[Start of Attachment]

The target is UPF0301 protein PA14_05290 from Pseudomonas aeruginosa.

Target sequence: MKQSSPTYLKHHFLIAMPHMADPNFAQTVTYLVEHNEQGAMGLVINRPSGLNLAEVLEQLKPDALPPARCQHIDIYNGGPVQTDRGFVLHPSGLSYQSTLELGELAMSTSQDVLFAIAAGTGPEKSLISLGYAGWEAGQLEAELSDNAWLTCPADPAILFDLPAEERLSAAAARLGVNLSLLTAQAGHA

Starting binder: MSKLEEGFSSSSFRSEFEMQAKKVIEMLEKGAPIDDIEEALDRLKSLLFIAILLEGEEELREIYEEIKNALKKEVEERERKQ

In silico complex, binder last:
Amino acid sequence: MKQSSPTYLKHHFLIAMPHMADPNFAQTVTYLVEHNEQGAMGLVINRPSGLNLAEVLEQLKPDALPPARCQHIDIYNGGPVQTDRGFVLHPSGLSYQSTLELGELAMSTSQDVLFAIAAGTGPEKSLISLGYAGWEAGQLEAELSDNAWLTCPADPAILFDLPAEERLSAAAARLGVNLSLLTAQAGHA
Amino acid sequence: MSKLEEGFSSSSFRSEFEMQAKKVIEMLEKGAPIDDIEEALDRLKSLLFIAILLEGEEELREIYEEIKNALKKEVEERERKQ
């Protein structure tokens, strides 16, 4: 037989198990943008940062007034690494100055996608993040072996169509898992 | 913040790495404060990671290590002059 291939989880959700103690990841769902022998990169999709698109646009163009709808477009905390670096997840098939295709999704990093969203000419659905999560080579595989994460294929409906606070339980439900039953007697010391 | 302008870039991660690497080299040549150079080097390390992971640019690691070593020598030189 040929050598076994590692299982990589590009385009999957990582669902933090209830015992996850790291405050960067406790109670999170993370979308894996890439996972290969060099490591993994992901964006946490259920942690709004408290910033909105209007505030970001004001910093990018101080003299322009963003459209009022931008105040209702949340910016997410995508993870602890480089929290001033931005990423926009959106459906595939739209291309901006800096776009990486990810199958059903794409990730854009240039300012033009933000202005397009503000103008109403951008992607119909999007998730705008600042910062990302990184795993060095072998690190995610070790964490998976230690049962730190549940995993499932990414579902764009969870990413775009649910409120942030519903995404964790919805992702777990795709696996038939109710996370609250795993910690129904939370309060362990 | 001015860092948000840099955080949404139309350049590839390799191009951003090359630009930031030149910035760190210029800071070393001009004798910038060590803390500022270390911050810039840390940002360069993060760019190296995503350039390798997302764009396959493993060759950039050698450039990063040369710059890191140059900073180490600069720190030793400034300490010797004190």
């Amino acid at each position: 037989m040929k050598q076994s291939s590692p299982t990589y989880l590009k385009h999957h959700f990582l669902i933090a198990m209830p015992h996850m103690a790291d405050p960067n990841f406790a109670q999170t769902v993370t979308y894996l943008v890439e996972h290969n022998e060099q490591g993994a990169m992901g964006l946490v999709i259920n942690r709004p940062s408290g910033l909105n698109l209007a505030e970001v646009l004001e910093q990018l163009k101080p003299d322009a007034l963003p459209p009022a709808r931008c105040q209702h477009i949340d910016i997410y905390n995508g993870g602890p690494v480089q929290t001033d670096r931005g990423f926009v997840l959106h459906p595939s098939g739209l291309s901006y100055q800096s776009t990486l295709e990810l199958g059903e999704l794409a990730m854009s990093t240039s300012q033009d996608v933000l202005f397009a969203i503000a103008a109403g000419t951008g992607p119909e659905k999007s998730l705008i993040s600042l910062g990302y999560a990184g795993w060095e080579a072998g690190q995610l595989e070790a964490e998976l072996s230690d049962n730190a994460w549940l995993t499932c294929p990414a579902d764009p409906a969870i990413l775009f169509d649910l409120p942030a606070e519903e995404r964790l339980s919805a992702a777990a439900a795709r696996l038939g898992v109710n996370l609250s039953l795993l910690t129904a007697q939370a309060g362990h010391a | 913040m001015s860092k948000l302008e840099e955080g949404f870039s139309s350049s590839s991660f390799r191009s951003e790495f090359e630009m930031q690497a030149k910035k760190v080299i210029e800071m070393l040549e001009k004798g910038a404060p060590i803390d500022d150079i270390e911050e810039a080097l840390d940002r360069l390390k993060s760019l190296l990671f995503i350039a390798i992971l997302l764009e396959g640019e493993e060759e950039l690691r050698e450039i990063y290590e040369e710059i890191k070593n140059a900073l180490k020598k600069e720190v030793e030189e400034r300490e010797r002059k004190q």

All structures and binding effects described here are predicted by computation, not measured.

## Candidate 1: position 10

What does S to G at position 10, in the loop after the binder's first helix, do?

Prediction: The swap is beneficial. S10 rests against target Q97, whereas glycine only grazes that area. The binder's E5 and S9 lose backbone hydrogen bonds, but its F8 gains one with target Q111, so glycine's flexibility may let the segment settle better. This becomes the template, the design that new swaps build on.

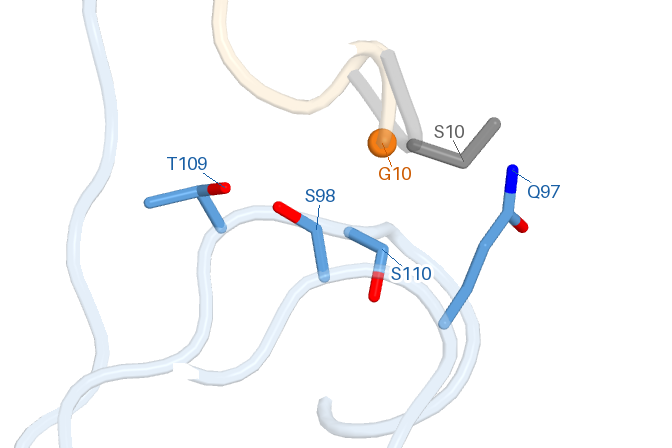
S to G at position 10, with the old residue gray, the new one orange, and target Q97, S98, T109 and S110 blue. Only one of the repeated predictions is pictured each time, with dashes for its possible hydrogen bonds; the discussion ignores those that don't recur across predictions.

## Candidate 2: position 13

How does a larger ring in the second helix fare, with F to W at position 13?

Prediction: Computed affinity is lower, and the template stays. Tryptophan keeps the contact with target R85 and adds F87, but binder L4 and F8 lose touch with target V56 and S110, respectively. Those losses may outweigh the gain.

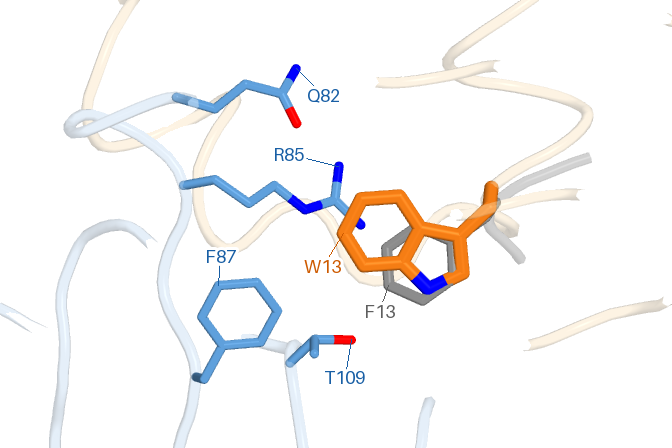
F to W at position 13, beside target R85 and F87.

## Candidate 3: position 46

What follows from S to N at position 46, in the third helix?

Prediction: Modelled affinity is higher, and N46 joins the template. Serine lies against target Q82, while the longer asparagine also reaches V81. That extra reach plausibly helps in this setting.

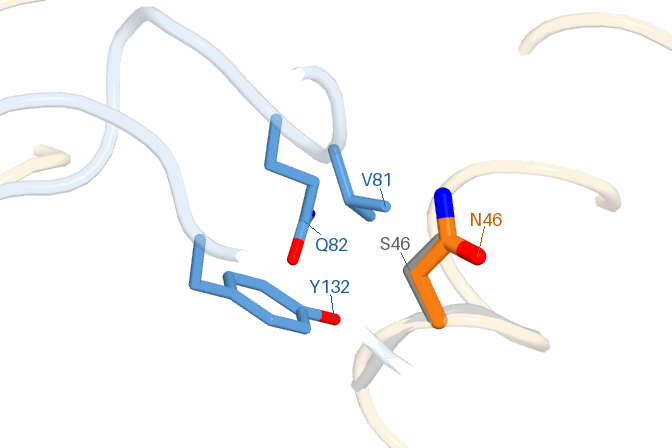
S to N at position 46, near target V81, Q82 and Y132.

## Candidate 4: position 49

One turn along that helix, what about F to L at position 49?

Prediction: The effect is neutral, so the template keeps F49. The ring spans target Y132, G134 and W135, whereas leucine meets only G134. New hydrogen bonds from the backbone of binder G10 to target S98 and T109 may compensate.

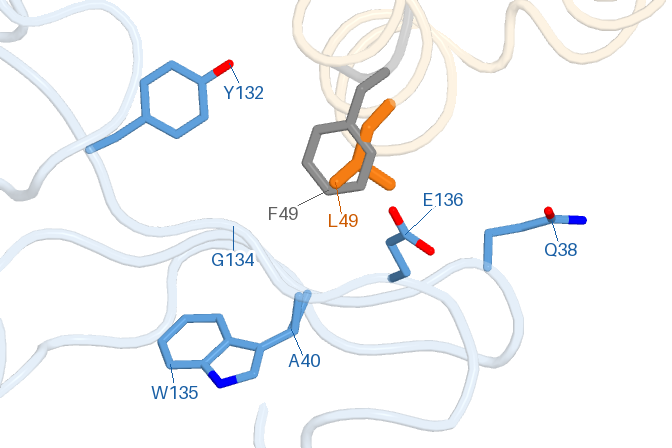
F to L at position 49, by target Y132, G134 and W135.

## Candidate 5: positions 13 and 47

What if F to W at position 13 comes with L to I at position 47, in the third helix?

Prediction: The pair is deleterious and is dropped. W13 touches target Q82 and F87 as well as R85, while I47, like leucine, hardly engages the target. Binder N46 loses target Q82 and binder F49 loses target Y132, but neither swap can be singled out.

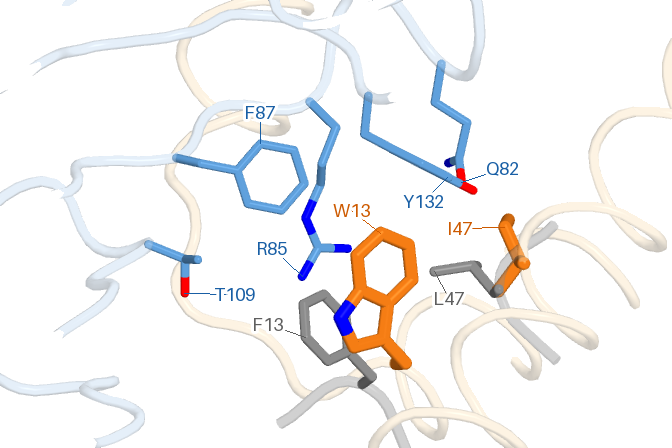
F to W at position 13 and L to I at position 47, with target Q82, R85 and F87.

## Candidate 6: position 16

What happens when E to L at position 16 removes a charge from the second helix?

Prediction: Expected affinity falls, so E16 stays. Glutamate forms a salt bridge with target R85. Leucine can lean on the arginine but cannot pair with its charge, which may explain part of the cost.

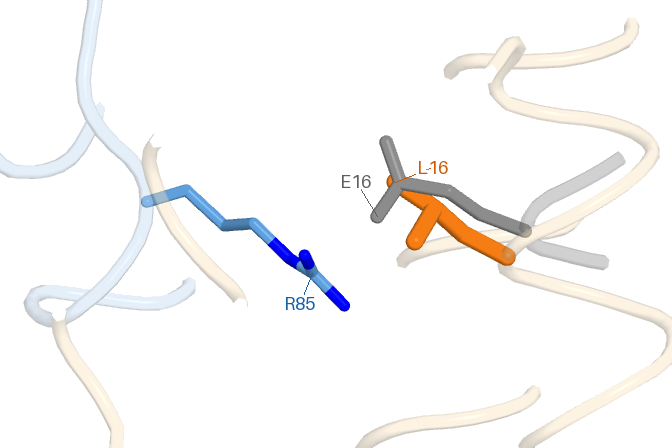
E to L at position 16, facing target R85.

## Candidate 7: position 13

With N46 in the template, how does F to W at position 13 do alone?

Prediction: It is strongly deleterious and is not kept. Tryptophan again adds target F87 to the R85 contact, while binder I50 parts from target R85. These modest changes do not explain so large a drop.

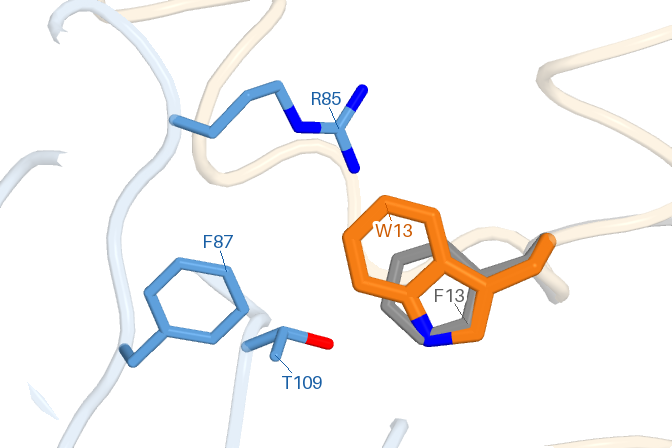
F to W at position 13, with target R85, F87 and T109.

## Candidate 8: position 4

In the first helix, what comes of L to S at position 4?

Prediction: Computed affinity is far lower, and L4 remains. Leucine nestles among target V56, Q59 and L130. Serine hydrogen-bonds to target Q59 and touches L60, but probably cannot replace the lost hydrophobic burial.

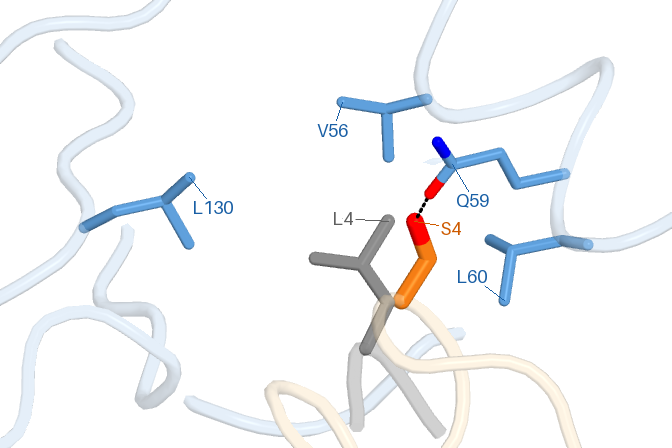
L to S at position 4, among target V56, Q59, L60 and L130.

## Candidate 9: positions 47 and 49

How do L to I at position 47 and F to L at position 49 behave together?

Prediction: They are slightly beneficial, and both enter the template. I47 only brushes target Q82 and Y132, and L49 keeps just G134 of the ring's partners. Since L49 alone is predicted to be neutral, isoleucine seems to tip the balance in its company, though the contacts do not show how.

[End of Attachment]

Exercise => The expected result is every line above containing the string "from".

Your solution =>
The target is UPF0301 protein PA14_05290 from Pseudomonas aeruginosa.
What follows from S to N at position 46, in the third helix?
Prediction: The effect is neutral, so the template keeps F49. The ring spans target Y132, G134 and W135, whereas leucine meets only G134. New hydrogen bonds from the backbone of binder G10 to target S98 and T109 may compensate.
What happens when E to L at position 16 removes a charge from the second helix?
Prediction: It is strongly deleterious and is not kept. Tryptophan again adds target F87 to the R85 contact, while binder I50 parts from target R85. These modest changes do not explain so large a drop.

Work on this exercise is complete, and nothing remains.